カニッツァ図形は、「パックマン」に似た黒い形が4つ並んだ画像です。
このパックマンは、口のように一部が欠けていて、ちょうど向き合うように配置されています。
すると人間の脳には、なぜか中央部分に「見えない線」が現れて、実際には存在しない図形(たとえば三角形や四角形など)が見えてしまう錯覚が起きます。
この「見えない線」は、科学的には「錯視バー(IC)」と呼ばれています。
一方で、このパックマンの配置を少しだけ変えると、「錯視バー」は消えて見えなくなります。

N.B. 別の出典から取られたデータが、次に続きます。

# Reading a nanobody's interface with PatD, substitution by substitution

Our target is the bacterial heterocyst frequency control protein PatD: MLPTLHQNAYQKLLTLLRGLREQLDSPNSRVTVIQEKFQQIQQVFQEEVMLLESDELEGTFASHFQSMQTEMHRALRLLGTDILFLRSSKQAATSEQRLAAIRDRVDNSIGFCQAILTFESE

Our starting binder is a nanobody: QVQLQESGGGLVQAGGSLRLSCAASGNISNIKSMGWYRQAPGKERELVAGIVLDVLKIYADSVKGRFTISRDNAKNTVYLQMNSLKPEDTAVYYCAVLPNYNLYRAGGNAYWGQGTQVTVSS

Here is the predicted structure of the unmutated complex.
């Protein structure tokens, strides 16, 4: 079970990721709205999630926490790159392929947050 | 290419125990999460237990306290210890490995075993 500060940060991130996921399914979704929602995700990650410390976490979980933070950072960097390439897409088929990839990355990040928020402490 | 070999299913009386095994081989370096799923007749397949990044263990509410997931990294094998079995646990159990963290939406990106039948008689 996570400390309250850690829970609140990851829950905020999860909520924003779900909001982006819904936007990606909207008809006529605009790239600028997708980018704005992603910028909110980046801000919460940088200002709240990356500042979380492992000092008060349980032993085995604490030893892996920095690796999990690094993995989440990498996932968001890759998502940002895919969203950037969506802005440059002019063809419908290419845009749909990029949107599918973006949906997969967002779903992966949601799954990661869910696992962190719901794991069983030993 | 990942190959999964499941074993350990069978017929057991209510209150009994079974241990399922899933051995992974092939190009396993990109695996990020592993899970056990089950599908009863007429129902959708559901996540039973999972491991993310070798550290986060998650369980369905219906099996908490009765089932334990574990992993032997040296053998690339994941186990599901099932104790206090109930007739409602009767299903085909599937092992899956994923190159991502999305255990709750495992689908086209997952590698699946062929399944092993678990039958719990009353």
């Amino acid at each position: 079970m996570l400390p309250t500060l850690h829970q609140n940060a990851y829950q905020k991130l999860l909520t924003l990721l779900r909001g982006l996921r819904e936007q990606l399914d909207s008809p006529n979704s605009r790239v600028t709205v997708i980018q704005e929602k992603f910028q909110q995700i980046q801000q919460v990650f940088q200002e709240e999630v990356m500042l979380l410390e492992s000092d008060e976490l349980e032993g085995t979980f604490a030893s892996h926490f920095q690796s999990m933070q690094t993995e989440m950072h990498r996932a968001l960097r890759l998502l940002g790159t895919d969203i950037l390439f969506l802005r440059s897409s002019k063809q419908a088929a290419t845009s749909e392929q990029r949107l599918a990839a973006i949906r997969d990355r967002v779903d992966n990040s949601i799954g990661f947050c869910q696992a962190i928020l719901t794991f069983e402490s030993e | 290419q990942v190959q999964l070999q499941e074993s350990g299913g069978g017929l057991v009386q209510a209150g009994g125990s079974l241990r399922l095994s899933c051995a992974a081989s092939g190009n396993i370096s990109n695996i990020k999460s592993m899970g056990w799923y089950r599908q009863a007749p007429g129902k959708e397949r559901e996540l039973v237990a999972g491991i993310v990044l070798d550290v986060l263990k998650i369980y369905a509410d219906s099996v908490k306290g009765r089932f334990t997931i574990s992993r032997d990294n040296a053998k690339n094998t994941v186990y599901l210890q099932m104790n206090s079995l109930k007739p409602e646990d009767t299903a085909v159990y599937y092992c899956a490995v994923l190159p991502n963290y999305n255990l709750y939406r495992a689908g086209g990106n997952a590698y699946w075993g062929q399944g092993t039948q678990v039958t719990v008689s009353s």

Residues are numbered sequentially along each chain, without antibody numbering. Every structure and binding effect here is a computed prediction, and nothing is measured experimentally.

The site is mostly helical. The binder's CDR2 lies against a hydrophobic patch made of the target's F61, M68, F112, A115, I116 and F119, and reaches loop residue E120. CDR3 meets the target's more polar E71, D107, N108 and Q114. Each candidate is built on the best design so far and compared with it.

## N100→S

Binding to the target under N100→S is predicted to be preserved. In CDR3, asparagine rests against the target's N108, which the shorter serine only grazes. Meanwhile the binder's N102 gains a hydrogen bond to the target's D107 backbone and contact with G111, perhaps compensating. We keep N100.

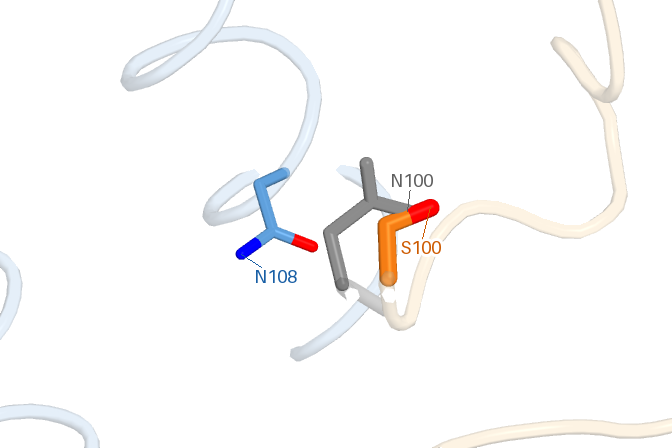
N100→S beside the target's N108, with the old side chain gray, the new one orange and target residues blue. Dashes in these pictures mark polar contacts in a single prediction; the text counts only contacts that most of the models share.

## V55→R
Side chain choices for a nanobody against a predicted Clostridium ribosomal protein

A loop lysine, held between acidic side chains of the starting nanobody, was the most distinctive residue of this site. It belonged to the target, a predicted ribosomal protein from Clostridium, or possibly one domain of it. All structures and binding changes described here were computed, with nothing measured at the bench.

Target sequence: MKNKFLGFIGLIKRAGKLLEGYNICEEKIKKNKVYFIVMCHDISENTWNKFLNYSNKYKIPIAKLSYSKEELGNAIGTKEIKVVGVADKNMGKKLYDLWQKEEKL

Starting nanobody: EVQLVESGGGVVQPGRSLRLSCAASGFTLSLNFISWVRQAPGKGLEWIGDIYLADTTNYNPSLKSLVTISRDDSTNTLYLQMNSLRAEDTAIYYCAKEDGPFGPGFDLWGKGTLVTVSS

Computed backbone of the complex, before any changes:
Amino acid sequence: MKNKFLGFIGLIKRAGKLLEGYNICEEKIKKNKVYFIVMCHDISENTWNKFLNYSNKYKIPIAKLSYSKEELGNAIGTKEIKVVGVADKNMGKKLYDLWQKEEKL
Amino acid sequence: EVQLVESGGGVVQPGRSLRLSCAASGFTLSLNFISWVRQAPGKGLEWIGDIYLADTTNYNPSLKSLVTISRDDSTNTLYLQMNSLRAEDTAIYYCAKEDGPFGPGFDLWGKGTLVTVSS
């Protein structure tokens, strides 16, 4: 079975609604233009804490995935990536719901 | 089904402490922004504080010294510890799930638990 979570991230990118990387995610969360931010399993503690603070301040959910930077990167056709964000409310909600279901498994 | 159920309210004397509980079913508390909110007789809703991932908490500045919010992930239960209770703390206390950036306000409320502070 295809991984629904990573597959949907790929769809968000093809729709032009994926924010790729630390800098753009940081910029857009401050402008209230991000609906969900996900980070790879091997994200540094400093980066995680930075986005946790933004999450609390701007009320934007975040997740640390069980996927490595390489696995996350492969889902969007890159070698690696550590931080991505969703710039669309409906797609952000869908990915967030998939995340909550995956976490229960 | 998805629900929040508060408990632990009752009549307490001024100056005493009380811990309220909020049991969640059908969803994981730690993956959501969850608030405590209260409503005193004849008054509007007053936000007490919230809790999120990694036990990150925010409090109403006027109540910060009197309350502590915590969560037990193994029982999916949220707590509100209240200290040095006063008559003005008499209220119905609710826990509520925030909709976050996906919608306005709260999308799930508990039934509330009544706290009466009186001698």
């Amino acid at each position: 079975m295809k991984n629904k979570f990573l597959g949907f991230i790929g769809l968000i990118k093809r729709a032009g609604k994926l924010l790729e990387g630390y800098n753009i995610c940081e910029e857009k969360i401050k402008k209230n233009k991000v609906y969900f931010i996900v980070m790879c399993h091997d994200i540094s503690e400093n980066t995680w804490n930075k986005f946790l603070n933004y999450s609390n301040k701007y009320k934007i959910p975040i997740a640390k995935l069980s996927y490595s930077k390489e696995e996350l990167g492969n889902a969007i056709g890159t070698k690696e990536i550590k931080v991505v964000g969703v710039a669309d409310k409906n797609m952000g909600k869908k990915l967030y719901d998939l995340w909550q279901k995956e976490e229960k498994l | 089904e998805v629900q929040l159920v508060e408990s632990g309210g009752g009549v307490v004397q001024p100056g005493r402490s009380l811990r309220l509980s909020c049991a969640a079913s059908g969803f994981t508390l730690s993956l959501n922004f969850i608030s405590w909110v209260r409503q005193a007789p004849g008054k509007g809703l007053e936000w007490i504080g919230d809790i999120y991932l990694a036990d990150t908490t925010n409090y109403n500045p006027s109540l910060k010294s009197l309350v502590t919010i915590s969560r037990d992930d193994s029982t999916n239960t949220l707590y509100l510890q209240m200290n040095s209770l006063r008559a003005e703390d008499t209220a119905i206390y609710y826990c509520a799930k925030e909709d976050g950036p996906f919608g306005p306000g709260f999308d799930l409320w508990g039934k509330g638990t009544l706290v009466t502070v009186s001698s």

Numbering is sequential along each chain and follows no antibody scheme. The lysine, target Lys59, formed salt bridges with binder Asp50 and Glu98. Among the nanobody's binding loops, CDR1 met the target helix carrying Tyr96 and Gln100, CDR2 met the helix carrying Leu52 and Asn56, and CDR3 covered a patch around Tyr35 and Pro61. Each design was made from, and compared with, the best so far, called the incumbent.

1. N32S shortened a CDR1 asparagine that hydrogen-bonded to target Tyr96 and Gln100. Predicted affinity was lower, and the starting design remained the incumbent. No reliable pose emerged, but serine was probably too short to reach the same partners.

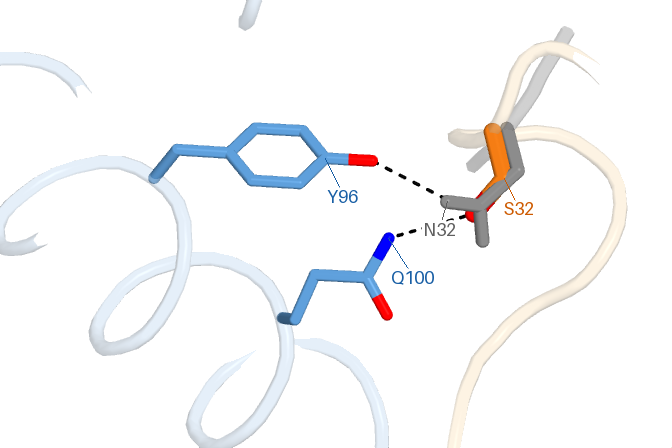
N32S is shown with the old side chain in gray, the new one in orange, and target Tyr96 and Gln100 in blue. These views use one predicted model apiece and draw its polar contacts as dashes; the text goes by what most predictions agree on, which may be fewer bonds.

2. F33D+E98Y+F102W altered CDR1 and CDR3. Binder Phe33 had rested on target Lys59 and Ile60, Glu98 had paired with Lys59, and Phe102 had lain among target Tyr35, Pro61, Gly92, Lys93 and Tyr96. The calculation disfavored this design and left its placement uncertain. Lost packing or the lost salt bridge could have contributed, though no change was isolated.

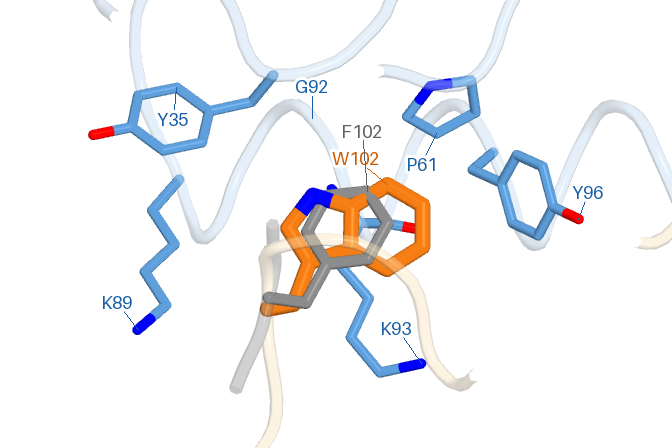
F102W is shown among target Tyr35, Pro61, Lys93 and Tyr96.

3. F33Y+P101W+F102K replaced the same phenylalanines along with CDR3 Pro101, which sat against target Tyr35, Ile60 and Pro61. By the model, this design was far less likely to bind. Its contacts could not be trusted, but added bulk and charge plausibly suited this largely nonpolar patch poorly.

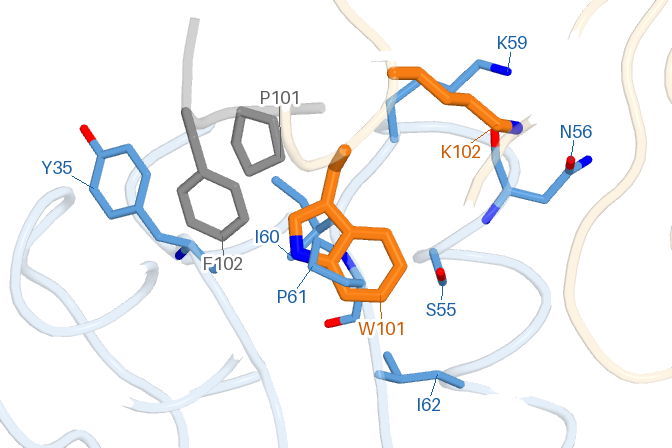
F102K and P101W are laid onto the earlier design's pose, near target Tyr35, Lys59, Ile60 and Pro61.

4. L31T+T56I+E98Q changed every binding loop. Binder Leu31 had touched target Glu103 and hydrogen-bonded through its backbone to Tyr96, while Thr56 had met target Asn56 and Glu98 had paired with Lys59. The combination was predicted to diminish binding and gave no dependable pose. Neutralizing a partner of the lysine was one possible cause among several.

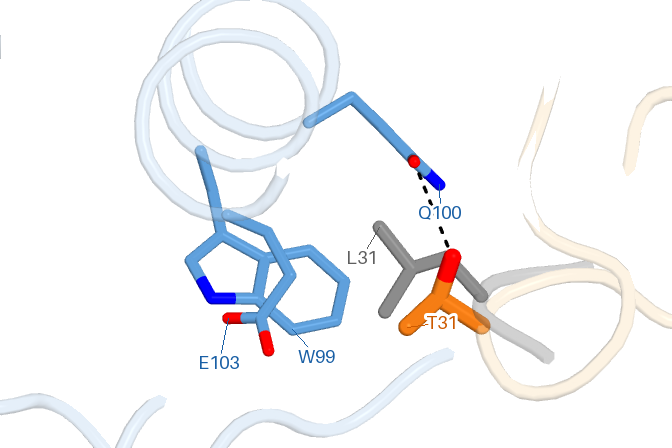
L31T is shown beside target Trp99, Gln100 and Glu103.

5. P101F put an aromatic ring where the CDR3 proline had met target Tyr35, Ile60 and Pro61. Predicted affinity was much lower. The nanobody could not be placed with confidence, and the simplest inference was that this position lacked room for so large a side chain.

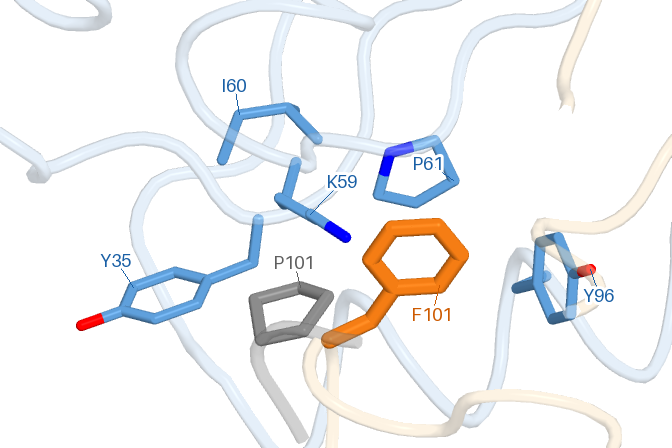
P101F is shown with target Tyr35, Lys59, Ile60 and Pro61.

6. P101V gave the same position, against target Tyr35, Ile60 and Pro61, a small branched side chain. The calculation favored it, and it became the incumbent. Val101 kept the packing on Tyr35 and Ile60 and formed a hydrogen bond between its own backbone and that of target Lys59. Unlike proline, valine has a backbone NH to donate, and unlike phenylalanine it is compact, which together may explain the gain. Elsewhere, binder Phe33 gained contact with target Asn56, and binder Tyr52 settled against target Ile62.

研究者たちは、この2種類の画像をマウスに見せ、それぞれの場合にV1の神経細胞がどう反応するかを調べました。
その結果、とても興味深いことがわかりました。
マウスの視覚野(V1)にいる神経細胞のうち、約4.3%が、「見えないはずの錯視バー」がある画像(IC画像)を見た時だけ強く反応したのです。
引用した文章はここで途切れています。